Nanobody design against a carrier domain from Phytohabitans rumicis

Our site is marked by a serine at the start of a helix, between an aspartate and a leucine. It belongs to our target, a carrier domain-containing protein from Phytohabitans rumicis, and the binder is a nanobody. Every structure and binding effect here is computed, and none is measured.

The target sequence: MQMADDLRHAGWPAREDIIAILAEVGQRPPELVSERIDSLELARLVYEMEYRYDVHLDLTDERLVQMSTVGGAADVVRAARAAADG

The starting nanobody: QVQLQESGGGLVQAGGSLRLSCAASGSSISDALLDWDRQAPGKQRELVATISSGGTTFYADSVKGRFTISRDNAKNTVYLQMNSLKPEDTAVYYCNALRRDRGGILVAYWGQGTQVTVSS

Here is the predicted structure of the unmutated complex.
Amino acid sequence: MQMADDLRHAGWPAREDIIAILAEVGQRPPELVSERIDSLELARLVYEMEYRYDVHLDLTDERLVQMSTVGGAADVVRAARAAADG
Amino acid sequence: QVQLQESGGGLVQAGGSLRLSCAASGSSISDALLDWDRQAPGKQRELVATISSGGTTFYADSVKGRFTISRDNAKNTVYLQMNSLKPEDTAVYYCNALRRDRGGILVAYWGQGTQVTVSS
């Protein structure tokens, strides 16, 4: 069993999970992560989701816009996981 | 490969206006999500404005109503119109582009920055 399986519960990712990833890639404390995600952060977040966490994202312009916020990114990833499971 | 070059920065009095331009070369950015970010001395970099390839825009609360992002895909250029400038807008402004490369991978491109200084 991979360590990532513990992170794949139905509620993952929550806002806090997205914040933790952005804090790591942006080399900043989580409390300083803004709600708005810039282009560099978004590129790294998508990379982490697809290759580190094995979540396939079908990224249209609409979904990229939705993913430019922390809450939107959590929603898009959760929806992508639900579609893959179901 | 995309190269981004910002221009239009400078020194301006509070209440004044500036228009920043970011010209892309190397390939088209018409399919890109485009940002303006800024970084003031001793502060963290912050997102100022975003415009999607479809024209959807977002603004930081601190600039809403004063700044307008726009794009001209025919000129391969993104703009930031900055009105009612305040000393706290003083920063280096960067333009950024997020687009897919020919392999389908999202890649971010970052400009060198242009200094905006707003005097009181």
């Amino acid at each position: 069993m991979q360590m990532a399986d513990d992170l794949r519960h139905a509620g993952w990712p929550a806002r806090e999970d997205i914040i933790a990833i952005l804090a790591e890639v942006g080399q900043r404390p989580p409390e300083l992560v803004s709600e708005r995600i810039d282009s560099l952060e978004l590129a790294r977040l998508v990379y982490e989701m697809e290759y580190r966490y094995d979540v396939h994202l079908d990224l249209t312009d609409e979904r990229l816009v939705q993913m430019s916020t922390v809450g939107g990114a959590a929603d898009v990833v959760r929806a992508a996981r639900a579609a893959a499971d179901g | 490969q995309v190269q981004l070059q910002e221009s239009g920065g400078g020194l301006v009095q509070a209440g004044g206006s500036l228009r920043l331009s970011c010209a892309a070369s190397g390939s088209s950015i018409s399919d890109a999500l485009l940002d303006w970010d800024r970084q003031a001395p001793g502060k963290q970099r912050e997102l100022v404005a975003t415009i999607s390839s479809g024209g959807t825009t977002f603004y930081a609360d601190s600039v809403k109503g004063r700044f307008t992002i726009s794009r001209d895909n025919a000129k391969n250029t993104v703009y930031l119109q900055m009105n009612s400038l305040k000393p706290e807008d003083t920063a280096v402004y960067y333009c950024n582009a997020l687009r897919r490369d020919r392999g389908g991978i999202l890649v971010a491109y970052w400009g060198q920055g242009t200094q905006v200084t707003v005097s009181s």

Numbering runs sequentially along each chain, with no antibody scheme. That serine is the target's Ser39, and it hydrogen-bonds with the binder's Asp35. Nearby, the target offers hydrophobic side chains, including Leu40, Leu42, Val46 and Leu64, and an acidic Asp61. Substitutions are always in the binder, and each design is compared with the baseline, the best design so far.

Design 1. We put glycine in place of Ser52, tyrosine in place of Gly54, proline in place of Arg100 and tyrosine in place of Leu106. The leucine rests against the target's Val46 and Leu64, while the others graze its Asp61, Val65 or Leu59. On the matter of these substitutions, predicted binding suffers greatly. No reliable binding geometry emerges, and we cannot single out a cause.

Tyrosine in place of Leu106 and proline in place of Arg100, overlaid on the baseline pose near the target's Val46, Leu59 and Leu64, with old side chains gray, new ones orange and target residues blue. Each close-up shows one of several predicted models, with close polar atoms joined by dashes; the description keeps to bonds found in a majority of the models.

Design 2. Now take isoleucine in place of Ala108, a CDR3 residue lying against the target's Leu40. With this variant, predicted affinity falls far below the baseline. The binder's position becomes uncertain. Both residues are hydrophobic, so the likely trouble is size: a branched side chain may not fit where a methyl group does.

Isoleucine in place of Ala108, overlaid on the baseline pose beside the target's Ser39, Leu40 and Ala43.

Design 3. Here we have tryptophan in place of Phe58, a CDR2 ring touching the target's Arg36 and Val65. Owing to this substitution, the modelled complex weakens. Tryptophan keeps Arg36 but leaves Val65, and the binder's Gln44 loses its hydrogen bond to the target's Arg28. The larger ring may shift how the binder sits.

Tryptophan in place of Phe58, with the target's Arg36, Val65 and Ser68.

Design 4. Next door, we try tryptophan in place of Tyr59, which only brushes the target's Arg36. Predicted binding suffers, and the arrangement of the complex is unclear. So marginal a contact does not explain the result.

———

Requirement:
Please show the lines in the entries above that hold the string "from".

Solution for this problem:
Nanobody design against a carrier domain from Phytohabitans rumicis
Our site is marked by a serine at the start of a helix, between an aspartate and a leucine. It belongs to our target, a carrier domain-containing protein from Phytohabitans rumicis, and the binder is a nanobody. Every structure and binding effect here is computed, and none is measured.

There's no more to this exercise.